## [WHAT TO PRODUCE]
Where a line in the records below includes "acetyltransferase", pull that line out.

## [EXTRACTED DATA]
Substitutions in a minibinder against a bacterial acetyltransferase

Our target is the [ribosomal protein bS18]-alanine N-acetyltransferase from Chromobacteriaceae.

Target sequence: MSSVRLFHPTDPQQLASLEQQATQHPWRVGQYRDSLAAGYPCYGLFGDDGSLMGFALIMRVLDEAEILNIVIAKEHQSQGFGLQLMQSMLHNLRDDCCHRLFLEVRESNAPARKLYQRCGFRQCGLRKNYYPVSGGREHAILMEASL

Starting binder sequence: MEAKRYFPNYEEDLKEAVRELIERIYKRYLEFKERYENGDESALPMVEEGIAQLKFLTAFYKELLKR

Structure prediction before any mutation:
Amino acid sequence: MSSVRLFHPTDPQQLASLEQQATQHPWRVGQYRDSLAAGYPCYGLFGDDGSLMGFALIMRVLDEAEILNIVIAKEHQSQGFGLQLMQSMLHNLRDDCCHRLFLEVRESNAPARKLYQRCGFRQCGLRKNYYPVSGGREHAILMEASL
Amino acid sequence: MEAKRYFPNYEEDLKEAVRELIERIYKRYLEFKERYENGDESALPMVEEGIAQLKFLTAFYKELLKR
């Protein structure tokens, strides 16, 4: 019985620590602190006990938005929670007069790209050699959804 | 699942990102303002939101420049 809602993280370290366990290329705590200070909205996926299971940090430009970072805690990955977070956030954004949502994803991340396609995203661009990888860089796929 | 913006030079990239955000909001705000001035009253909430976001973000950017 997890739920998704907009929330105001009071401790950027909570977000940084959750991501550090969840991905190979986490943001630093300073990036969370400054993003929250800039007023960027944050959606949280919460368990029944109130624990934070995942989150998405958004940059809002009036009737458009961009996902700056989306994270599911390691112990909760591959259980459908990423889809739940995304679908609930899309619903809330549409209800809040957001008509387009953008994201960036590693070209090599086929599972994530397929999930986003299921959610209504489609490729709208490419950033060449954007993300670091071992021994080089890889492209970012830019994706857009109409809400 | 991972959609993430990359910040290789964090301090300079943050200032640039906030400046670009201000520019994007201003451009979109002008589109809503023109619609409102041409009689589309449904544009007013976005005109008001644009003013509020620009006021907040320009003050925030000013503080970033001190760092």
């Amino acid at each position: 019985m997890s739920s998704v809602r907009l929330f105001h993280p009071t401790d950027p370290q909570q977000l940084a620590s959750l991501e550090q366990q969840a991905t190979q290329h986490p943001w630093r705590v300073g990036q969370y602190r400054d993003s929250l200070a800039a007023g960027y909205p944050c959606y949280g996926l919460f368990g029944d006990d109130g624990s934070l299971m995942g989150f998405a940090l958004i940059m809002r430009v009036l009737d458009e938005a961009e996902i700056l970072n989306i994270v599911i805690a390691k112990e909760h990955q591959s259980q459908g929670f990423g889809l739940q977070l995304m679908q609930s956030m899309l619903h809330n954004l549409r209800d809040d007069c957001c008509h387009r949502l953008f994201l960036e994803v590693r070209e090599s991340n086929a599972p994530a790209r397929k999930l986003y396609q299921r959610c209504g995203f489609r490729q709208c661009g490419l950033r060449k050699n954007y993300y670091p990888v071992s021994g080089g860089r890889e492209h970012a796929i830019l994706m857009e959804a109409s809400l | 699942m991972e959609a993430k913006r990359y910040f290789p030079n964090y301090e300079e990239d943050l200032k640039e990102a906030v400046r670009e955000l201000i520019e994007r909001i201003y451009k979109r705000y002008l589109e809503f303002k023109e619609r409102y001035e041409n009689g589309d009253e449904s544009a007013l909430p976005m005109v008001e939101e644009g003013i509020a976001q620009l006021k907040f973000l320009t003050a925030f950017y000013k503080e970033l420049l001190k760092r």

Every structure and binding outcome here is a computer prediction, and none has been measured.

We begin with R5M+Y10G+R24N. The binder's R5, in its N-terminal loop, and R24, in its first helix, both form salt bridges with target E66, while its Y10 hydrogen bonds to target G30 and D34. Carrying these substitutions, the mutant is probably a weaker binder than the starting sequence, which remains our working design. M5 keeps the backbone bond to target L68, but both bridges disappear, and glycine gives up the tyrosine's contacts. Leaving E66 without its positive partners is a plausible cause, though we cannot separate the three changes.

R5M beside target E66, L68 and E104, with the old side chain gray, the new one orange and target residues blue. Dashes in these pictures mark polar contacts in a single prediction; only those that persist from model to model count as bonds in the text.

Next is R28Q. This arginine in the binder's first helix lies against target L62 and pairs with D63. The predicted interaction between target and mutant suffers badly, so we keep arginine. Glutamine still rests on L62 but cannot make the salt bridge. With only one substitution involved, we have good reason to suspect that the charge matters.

## [SOLUTION FOR THIS EXERCISE]
Substitutions in a minibinder against a bacterial acetyltransferase
Our target is the [ribosomal protein bS18]-alanine N-acetyltransferase from Chromobacteriaceae.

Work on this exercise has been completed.